RE: Good and Evil
May 5, 2015 at 6:33 pm
(This post was last modified: May 5, 2015 at 6:34 pm by Neo-Scholastic.)
(May 5, 2015 at 5:12 pm)Pyrrho Wrote: The valuing of health is certainly not a matter of science. That people generally do value health is a matter of fact, but that they ought to so desire it is something quite different from a mere poll of what people value.
According to Hume, the notion that someone could choose poorly negates the possibility of anyone making a valid objective judgment about what is best. But that cannot be because even scientific inquiry is impossible without making value judgments, like determining that a pure sample of something is better to study than an adulterated sample. Anyone can see that the researcher choosing a sample is making an objective value judgment.

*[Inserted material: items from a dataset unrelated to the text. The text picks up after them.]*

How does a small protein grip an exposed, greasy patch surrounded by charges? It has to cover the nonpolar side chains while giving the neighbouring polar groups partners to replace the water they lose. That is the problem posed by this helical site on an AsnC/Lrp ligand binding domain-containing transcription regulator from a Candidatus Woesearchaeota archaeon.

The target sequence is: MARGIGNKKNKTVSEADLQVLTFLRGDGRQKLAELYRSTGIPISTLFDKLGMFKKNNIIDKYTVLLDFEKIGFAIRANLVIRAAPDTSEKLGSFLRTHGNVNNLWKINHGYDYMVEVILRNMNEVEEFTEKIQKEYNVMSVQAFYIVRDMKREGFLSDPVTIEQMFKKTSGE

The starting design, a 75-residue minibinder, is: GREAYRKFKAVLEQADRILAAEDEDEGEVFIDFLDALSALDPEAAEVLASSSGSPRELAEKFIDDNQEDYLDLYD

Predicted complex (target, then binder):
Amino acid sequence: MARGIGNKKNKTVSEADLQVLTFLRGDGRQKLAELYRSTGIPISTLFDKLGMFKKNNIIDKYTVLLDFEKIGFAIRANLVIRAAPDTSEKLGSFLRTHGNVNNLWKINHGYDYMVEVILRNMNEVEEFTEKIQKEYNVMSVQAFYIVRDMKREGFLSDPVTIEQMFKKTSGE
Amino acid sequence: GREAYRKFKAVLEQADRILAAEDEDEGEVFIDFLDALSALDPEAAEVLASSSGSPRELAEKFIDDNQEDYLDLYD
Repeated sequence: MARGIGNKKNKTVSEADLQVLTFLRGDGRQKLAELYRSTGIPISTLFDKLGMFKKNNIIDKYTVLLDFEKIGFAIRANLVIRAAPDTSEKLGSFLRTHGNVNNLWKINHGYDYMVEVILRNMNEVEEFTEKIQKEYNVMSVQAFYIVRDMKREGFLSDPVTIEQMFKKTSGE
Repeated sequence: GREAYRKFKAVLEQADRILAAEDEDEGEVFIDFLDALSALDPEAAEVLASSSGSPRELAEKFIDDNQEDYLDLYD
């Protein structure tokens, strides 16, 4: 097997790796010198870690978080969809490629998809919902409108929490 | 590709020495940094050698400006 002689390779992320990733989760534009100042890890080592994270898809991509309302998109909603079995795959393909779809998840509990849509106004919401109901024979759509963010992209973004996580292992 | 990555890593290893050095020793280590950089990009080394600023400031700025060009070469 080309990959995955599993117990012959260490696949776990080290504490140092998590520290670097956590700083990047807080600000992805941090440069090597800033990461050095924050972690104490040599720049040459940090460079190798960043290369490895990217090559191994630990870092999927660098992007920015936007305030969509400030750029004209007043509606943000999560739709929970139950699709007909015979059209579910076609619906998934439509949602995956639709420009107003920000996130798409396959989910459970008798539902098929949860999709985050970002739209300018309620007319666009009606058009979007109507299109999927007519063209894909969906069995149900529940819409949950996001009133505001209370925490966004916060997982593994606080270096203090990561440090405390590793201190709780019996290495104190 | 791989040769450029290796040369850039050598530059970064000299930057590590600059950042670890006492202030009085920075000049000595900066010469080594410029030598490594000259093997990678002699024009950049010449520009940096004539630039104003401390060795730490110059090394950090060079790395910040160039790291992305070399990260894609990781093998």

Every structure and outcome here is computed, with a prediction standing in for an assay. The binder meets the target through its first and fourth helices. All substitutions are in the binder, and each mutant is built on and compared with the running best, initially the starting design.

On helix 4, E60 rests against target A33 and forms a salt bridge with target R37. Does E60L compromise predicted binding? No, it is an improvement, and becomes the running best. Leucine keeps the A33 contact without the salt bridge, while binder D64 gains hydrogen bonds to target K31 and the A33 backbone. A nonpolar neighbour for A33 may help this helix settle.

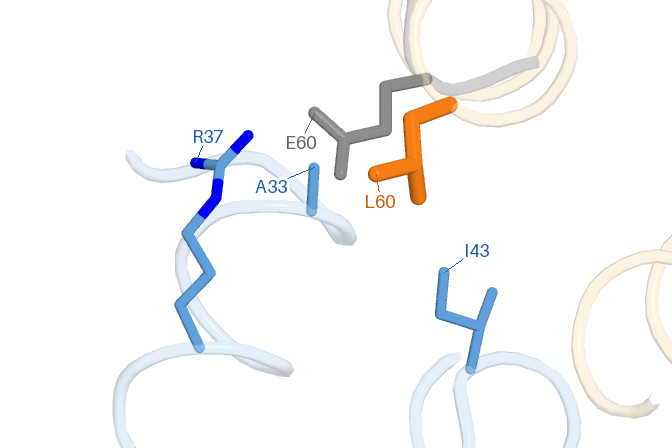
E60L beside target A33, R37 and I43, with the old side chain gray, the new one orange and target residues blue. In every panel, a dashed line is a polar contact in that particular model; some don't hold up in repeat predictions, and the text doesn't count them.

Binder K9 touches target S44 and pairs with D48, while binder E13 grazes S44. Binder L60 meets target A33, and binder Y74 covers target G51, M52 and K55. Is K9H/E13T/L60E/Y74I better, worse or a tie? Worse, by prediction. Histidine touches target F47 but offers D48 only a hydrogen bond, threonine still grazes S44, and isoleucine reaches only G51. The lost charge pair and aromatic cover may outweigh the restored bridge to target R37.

Adults tell children that they shouldn’t play in the street because they could get run over. Imagine a smart kid saying, “The fact that I could get run over if I don’t watch out does not mean I shouldn’t play in the street.” Anyone can see that the ‘is-ought’ objection for what it is: juvenile. Life is an essential part of being an animal. The act of making value judgments is a necessary part of rationality. When someone acts irrationally and unnecessarily endangers his life that means that he doesn’t value being human, not that human life is without value. To actually want what undermines your humanity makes you a worse instance of human. You ought to be the best person you can. That is an objective moral imperative.